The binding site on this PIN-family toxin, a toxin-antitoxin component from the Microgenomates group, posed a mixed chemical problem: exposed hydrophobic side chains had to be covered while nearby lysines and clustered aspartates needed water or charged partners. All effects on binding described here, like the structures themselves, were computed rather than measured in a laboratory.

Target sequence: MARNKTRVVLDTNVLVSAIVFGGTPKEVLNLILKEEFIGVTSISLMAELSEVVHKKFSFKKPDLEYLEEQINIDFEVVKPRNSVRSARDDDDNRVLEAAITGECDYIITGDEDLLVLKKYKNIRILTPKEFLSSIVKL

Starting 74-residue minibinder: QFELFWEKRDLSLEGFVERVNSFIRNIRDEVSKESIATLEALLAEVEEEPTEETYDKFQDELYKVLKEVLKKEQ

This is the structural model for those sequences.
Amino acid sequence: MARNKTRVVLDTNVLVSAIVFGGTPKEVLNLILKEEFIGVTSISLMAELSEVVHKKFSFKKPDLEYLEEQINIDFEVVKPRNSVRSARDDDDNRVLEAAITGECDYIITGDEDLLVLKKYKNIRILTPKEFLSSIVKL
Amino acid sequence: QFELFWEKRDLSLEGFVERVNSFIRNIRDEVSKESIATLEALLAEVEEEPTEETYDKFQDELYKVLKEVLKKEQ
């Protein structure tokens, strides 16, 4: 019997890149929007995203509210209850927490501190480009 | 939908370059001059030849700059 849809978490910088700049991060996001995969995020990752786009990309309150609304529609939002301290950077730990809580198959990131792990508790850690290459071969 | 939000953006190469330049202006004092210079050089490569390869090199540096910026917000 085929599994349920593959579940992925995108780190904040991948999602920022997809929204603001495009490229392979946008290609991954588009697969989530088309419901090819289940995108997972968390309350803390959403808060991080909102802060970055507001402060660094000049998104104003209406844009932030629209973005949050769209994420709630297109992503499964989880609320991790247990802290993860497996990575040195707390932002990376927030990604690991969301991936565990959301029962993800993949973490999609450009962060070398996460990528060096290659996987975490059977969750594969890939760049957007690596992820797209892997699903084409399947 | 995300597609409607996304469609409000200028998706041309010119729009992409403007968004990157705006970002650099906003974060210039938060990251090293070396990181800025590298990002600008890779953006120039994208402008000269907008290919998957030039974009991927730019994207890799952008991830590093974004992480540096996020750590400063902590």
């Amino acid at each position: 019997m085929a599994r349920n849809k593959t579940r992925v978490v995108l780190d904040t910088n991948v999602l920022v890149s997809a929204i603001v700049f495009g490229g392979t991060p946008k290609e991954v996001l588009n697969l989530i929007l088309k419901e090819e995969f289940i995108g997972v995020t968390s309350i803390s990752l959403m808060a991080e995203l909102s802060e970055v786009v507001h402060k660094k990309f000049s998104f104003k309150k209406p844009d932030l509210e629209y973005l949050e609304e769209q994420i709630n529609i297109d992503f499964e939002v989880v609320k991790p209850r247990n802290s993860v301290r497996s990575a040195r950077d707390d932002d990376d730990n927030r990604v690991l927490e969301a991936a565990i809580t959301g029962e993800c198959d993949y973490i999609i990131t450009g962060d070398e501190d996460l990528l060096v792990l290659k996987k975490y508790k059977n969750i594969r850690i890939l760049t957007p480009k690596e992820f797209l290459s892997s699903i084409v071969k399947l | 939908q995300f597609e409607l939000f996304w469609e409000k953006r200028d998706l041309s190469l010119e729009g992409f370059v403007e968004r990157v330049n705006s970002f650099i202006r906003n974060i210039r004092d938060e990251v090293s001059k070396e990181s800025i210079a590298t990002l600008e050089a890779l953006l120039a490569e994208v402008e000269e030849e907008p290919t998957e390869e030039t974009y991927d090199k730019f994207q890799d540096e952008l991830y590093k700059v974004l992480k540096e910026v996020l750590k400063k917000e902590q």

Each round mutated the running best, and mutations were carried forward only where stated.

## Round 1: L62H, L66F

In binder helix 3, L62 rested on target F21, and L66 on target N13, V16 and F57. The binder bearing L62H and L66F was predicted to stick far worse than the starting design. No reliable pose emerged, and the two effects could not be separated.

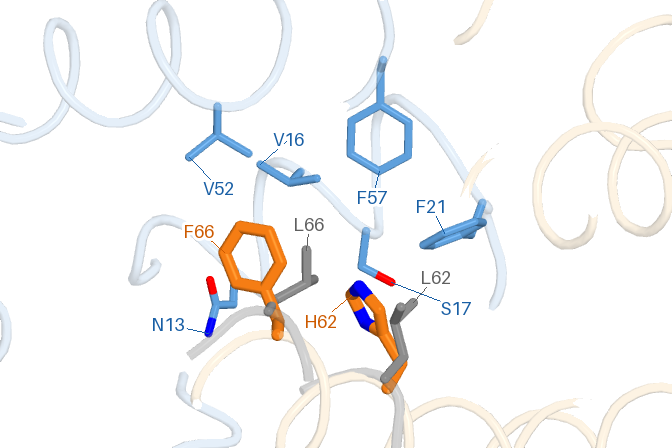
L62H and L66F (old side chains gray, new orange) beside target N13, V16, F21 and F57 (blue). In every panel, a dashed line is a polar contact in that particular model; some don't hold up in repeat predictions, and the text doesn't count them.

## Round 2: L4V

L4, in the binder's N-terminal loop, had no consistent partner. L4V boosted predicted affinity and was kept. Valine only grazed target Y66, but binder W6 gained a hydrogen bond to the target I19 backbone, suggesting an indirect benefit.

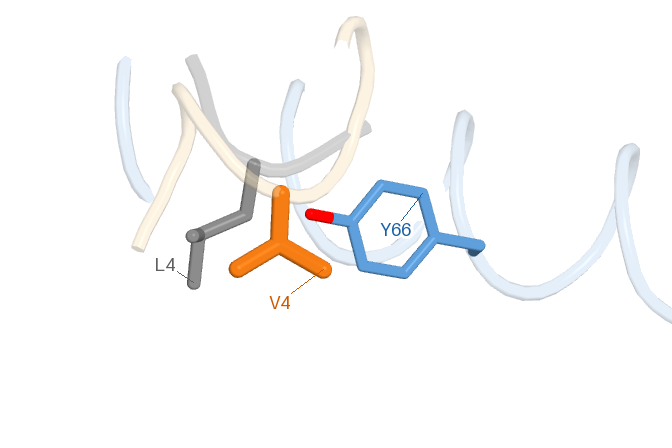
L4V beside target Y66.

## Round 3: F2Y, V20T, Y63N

* What is needed: From the entries above, tally the lines that contain the string "than". Report the total and nothing more.

* Your solution: 2